İstanbul Üniversitesi Cerrahpaşa Tıp Fakültesi Geriatri Anabilim Dalı Öğretim Üyesi Prof.Dr. Alper Döventaş Türkiye’nin yüzde 8,5’lik kısmının 65 yaş üstü insanlardan oluştuğunu, yaşlılarla ilgilenecek hekim sayısının artırılması gerektiğini söyledi.
İzmir Büyükşehir Belediyesi tarafından Fuar İzmir'de ikincisi gerçekleştirilen Uluslararası İzmir Keyifli Yaş Alma Fuarı ve Kongresi’nde konuşan Prof.Dr. Döventaş,“Yaşlıların en önemli sağlık sorunu aslında sistemle ilgili. Baktığınızda karşımızda bir tarih yatıyor. 70-80 yaşında insanlar özünde kendilerine zaman ayrılmasını istiyorlar. Bizlerin yaptığı onlara zaman ayırmak. Sistemin de bu zamanı daha verimli bir yöntemle artırmaya yönelik işlemesi gerekiyor. Yaşlılarımız hangi hekime gitseler çok söz dinlerler. Bu noktada önemli olan yaşlılarla ilgilenecek hekim sayılarının artırılması. Çok sayıda ve disiplinler arası bir ekibin oluşturularak yaşlılarla çalışmaya gönüllü olan bir ekibin birlikte hareket etmesini özendirmek gerekiyor. Türkiye’nin yüzde 8,5’lik bir kısmı 65 yaş üstü insanlardan oluşuyor. Bu da yaklaşık 8 milyonun üzerinde bir yaşlı nüfusu işaret ediyor. Fakat bizim Türkiye genelinde toplam geriatri sayımız 110… Bu noktada yaşlılarla ilgilenecek hekim sayılarının artırılması gerekiyor” dedi.
Ağrılar bir canlılık bulgusu
Yaşlı hastaların en önemli sıkıntılarından biri olan ağrılarla ilgili de bilgi veren Prof.Dr. Döventaş “Ağrı tıpkı nabzınız, tansiyonunuz, soluk sayınız, vücut ısınız, oksijen yüzdeniz gibi önemli bir canlılık bulgusudur. Akut ağrı özellikle bir savunma mekanizmasıdır. Tabii ki sebebinin ortaya konması lazım.
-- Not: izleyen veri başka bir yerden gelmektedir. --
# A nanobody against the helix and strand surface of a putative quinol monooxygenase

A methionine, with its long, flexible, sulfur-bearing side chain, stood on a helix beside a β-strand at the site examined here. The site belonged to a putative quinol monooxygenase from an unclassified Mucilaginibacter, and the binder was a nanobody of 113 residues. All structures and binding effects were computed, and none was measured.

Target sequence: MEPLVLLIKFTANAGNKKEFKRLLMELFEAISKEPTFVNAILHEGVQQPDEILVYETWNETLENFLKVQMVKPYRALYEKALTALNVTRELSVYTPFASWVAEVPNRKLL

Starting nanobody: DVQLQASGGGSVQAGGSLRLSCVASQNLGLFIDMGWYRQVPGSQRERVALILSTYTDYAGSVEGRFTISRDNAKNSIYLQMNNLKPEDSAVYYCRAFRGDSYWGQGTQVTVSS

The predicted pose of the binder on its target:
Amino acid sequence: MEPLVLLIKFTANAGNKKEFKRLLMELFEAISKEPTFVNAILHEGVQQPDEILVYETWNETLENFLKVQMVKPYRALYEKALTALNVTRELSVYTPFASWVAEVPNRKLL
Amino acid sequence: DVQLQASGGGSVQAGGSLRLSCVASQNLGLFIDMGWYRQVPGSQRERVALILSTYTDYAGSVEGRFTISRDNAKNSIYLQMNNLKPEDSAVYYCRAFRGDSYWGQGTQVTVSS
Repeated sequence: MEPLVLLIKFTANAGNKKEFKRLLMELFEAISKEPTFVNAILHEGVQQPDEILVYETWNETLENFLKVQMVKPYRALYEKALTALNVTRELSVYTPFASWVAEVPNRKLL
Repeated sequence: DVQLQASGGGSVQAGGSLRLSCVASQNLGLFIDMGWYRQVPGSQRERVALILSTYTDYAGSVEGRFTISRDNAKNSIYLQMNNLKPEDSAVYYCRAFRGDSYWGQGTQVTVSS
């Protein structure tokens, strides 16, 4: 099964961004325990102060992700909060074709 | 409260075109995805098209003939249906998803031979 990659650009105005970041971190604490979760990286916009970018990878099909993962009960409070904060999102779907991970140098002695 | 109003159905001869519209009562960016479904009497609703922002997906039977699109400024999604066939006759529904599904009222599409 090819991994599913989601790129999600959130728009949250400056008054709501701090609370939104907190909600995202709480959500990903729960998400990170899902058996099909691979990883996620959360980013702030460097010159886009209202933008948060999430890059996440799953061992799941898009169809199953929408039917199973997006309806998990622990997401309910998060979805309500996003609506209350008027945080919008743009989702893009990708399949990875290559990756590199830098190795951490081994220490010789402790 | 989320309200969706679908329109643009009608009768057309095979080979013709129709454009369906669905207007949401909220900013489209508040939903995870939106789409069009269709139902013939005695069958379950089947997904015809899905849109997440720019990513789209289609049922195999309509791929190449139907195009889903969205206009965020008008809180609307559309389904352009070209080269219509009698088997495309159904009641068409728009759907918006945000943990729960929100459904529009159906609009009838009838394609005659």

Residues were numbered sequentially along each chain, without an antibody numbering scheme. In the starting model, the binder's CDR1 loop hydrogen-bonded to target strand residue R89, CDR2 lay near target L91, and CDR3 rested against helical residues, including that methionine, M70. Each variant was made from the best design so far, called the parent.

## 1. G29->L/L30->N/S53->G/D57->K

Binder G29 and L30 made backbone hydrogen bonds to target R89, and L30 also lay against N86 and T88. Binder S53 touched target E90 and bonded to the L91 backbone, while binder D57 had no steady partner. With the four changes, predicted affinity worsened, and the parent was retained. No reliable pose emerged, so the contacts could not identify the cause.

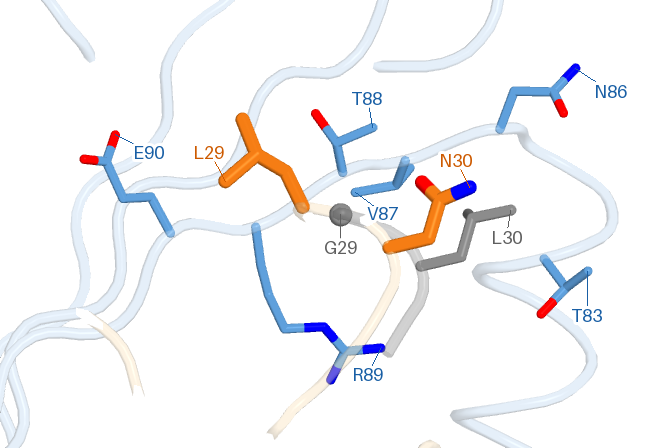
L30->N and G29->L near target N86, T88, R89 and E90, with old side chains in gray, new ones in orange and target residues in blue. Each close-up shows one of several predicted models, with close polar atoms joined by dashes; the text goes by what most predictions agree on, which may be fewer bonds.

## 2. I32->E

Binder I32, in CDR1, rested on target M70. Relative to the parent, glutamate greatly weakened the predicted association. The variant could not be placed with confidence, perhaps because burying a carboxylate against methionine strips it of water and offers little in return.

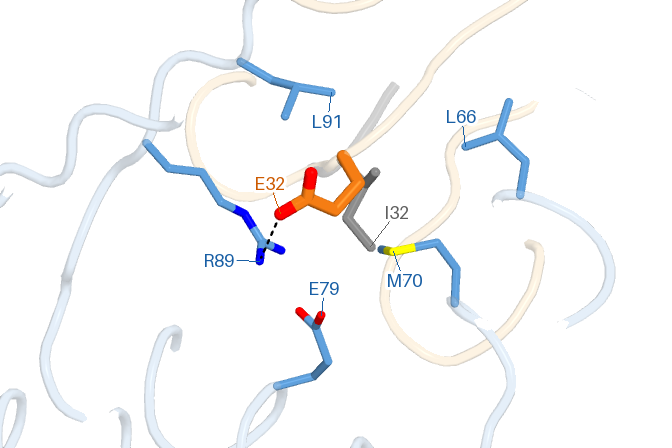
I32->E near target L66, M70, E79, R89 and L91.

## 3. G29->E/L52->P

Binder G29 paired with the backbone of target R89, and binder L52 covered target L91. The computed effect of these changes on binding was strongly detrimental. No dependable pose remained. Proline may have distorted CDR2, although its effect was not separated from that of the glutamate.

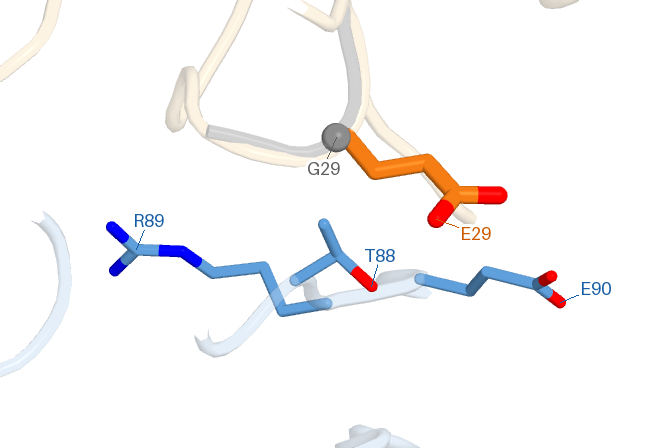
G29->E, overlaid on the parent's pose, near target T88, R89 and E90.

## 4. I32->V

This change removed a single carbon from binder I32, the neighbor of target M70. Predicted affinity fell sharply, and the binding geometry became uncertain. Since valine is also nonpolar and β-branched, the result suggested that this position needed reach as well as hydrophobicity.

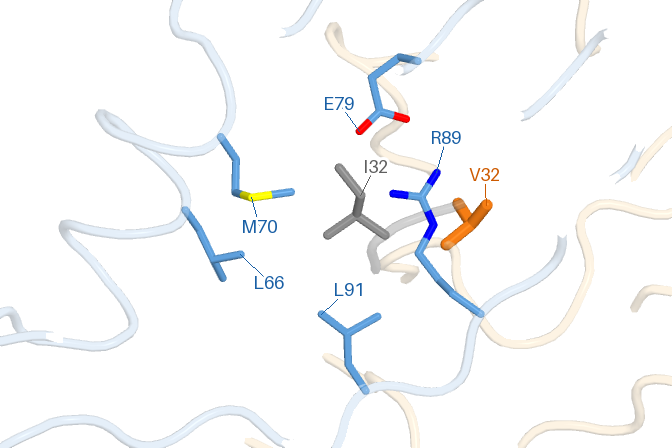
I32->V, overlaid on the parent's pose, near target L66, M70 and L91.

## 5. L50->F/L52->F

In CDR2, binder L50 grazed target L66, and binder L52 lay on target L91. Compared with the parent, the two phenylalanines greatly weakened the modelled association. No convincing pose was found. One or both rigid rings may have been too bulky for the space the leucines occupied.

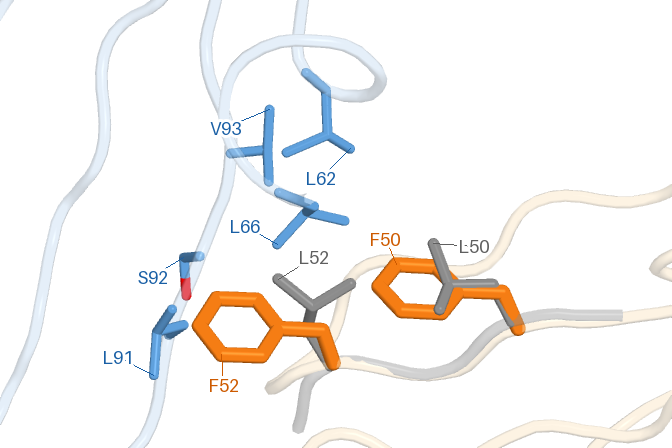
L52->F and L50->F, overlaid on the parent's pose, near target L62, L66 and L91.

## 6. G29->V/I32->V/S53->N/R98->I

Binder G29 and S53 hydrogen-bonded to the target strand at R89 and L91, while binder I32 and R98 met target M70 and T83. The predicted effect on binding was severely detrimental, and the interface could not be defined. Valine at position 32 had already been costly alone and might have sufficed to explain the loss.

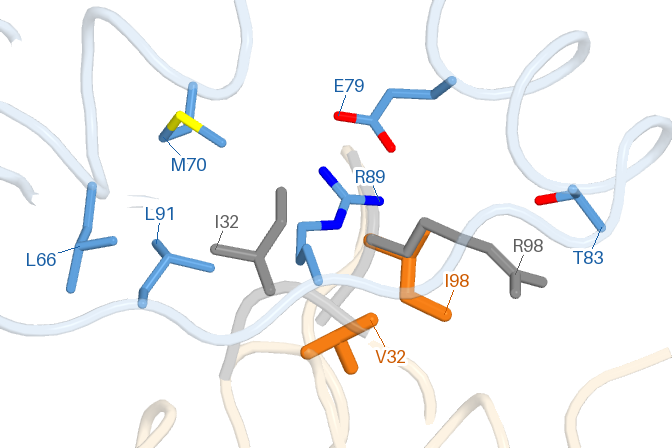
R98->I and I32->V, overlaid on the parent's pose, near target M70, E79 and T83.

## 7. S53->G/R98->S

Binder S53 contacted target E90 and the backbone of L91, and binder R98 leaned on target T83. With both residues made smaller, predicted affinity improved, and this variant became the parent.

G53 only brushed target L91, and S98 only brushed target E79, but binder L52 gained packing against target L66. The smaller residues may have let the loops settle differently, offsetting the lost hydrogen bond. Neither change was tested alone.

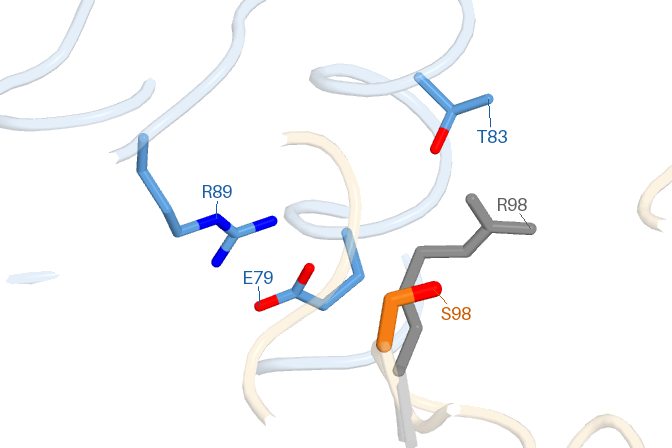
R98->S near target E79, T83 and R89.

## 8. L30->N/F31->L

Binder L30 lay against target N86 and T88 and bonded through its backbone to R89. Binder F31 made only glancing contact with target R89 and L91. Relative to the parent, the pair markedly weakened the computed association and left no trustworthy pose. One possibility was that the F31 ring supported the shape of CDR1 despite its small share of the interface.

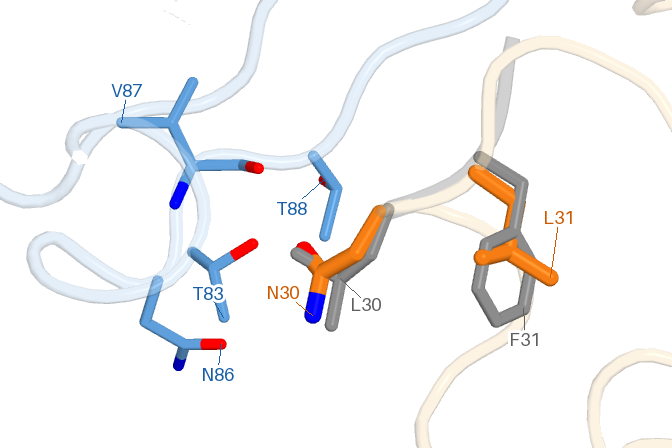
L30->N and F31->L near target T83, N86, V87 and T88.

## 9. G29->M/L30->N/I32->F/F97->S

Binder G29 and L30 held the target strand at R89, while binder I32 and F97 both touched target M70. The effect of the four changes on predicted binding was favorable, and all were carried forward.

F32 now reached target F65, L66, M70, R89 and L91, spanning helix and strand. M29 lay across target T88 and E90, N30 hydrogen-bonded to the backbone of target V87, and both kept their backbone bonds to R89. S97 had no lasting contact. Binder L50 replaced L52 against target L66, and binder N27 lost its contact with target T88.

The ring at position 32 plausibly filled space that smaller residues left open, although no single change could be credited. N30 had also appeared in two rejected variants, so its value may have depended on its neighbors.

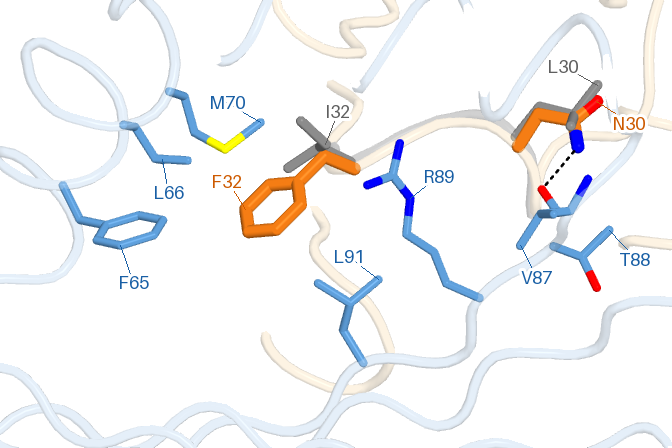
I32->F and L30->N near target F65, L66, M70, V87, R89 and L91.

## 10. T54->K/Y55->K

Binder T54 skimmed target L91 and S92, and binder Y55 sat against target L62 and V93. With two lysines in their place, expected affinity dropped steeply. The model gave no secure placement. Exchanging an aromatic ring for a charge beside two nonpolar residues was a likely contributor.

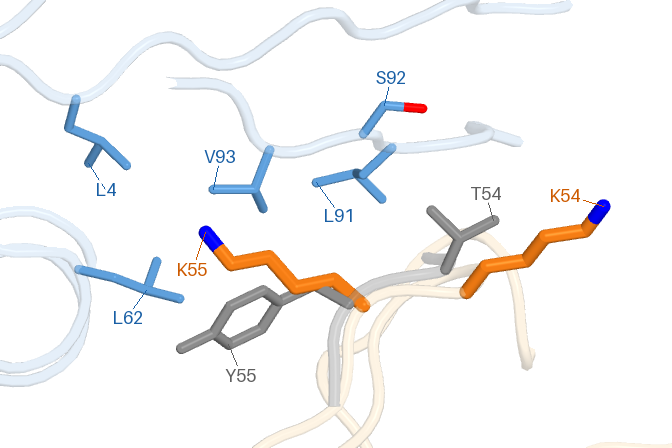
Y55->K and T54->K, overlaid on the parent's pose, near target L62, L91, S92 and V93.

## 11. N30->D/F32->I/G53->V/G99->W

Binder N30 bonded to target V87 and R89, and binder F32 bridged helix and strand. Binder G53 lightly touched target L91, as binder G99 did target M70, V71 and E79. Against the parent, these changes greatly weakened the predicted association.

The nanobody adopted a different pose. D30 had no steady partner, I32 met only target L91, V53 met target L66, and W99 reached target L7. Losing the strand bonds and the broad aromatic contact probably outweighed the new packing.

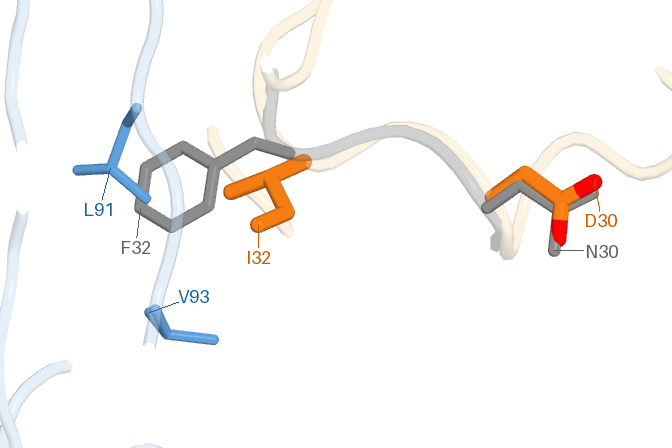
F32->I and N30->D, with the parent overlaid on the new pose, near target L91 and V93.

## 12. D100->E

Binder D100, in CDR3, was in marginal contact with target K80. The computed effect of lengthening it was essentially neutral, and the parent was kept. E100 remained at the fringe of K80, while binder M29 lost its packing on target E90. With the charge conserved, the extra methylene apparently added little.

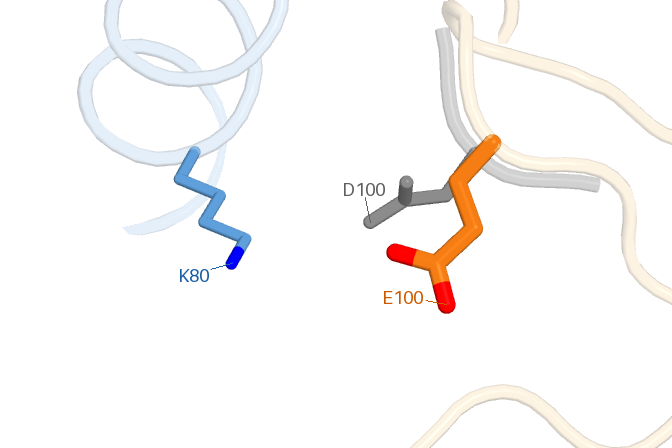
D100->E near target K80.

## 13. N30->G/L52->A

Ağrı kesiciler konusunda yaşlılar için önerimizde değişiklik yok. Amerikan Geriatri Birliği dahil tüm dünyada kabul edilen değer “parasetamol” etken maddesi olan yani en basit ağrı giderici ve özünde ateş düşürücü özelliği daha fazla olan bir ilaç grubudur. Ödem, şişkinlik, çözücü etkisi daha azdır ve en güvenilir ilaç grubudur. Dozunu da tabii ki 4 gram üzerine çıkarmamak gerekir. En güvenle alınabilecek tek ilaç grubu budur. Onun dışındaki tüm ilaçlar ciddi etkileşim içerisindeler. Mutlaka hekim gözetiminde kullanılmak zorundadır” bilgisini paylaştı.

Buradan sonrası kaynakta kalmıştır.